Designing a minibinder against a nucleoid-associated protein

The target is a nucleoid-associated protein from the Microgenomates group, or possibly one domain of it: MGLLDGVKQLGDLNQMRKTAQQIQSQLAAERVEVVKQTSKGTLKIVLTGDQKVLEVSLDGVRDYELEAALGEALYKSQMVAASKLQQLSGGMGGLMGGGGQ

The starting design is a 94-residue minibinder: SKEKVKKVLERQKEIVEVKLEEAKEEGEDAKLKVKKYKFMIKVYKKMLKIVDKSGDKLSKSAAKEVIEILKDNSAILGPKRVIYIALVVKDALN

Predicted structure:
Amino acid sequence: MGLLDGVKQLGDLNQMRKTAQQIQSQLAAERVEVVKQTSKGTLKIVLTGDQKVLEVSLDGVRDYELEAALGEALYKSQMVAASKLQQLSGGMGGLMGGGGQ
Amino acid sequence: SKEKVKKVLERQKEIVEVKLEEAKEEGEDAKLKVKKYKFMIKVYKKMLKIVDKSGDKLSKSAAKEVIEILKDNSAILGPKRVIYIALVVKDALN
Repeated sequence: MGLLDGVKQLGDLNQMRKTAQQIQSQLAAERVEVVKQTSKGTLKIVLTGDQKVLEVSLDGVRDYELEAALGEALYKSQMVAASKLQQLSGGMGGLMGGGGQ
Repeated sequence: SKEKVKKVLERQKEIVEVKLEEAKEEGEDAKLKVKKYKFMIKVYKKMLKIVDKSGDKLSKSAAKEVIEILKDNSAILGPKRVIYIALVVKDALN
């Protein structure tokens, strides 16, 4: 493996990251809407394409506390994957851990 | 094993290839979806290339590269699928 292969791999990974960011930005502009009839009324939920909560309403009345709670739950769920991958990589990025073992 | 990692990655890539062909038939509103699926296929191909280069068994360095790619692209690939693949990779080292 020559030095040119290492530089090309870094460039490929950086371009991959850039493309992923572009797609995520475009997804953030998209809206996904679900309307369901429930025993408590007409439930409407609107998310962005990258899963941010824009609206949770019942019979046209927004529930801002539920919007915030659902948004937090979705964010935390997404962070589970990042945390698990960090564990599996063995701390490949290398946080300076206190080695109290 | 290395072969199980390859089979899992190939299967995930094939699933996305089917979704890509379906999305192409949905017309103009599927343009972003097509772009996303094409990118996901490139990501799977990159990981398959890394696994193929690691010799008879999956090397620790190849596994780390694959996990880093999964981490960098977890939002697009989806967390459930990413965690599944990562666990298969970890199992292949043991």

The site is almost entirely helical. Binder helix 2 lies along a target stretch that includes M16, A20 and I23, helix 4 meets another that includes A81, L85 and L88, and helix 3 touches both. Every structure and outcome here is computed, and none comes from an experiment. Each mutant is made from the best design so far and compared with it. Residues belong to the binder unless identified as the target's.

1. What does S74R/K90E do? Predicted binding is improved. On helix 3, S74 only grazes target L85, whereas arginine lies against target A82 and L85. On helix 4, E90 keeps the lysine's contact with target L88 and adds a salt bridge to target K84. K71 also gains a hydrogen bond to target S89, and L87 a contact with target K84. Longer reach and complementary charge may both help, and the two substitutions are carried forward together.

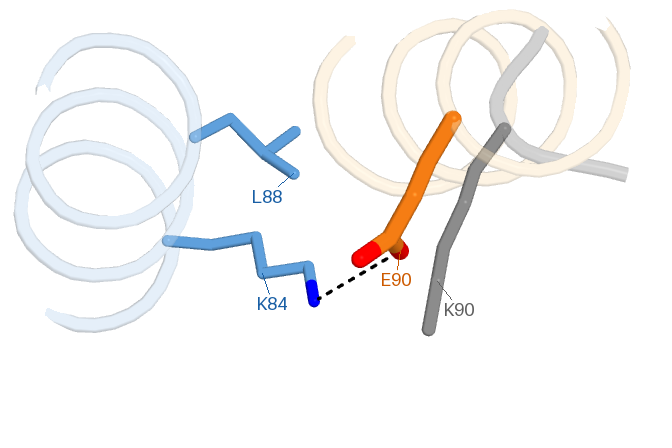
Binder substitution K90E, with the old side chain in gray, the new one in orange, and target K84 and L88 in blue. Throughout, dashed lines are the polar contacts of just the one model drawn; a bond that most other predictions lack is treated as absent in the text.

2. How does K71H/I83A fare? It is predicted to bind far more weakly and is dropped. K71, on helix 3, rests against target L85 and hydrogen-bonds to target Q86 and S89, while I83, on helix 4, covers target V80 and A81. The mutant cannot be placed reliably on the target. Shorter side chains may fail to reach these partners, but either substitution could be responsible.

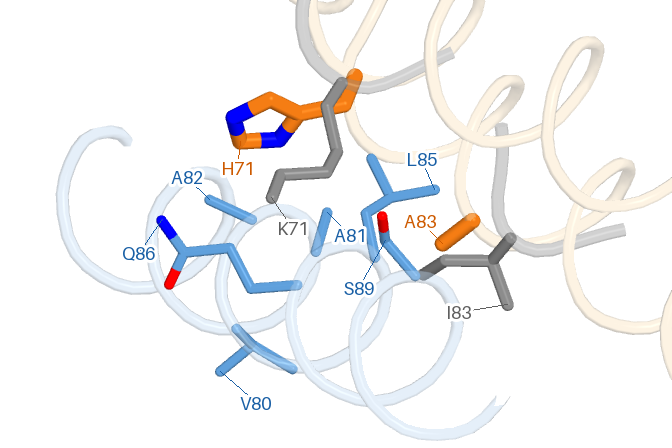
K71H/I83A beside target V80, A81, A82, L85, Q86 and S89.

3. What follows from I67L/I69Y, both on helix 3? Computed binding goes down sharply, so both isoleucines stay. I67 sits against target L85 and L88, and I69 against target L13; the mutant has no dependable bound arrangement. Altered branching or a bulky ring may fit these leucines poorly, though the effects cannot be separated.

::::::::

- What you should do: When you copy the entries above, keep every word exactly and omit the images.

- Finished task:
Designing a minibinder against a nucleoid-associated protein

The target is a nucleoid-associated protein from the Microgenomates group, or possibly one domain of it: MGLLDGVKQLGDLNQMRKTAQQIQSQLAAERVEVVKQTSKGTLKIVLTGDQKVLEVSLDGVRDYELEAALGEALYKSQMVAASKLQQLSGGMGGLMGGGGQ

The starting design is a 94-residue minibinder: SKEKVKKVLERQKEIVEVKLEEAKEEGEDAKLKVKKYKFMIKVYKKMLKIVDKSGDKLSKSAAKEVIEILKDNSAILGPKRVIYIALVVKDALN

Predicted structure:
Amino acid sequence: MGLLDGVKQLGDLNQMRKTAQQIQSQLAAERVEVVKQTSKGTLKIVLTGDQKVLEVSLDGVRDYELEAALGEALYKSQMVAASKLQQLSGGMGGLMGGGGQ
Amino acid sequence: SKEKVKKVLERQKEIVEVKLEEAKEEGEDAKLKVKKYKFMIKVYKKMLKIVDKSGDKLSKSAAKEVIEILKDNSAILGPKRVIYIALVVKDALN
Repeated sequence: MGLLDGVKQLGDLNQMRKTAQQIQSQLAAERVEVVKQTSKGTLKIVLTGDQKVLEVSLDGVRDYELEAALGEALYKSQMVAASKLQQLSGGMGGLMGGGGQ
Repeated sequence: SKEKVKKVLERQKEIVEVKLEEAKEEGEDAKLKVKKYKFMIKVYKKMLKIVDKSGDKLSKSAAKEVIEILKDNSAILGPKRVIYIALVVKDALN
């Protein structure tokens, strides 16, 4: 493996990251809407394409506390994957851990 | 094993290839979806290339590269699928 292969791999990974960011930005502009009839009324939920909560309403009345709670739950769920991958990589990025073992 | 990692990655890539062909038939509103699926296929191909280069068994360095790619692209690939693949990779080292 020559030095040119290492530089090309870094460039490929950086371009991959850039493309992923572009797609995520475009997804953030998209809206996904679900309307369901429930025993408590007409439930409407609107998310962005990258899963941010824009609206949770019942019979046209927004529930801002539920919007915030659902948004937090979705964010935390997404962070589970990042945390698990960090564990599996063995701390490949290398946080300076206190080695109290 | 290395072969199980390859089979899992190939299967995930094939699933996305089917979704890509379906999305192409949905017309103009599927343009972003097509772009996303094409990118996901490139990501799977990159990981398959890394696994193929690691010799008879999956090397620790190849596994780390694959996990880093999964981490960098977890939002697009989806967390459930990413965690599944990562666990298969970890199992292949043991």

The site is almost entirely helical. Binder helix 2 lies along a target stretch that includes M16, A20 and I23, helix 4 meets another that includes A81, L85 and L88, and helix 3 touches both. Every structure and outcome here is computed, and none comes from an experiment. Each mutant is made from the best design so far and compared with it. Residues belong to the binder unless identified as the target's.

1. What does S74R/K90E do? Predicted binding is improved. On helix 3, S74 only grazes target L85, whereas arginine lies against target A82 and L85. On helix 4, E90 keeps the lysine's contact with target L88 and adds a salt bridge to target K84. K71 also gains a hydrogen bond to target S89, and L87 a contact with target K84. Longer reach and complementary charge may both help, and the two substitutions are carried forward together.

Binder substitution K90E, with the old side chain in gray, the new one in orange, and target K84 and L88 in blue. Throughout, dashed lines are the polar contacts of just the one model drawn; a bond that most other predictions lack is treated as absent in the text.

2. How does K71H/I83A fare? It is predicted to bind far more weakly and is dropped. K71, on helix 3, rests against target L85 and hydrogen-bonds to target Q86 and S89, while I83, on helix 4, covers target V80 and A81. The mutant cannot be placed reliably on the target. Shorter side chains may fail to reach these partners, but either substitution could be responsible.

K71H/I83A beside target V80, A81, A82, L85, Q86 and S89.

3. What follows from I67L/I69Y, both on helix 3? Computed binding goes down sharply, so both isoleucines stay. I67 sits against target L85 and L88, and I69 against target L13; the mutant has no dependable bound arrangement. Altered branching or a bulky ring may fit these leucines poorly, though the effects cannot be separated.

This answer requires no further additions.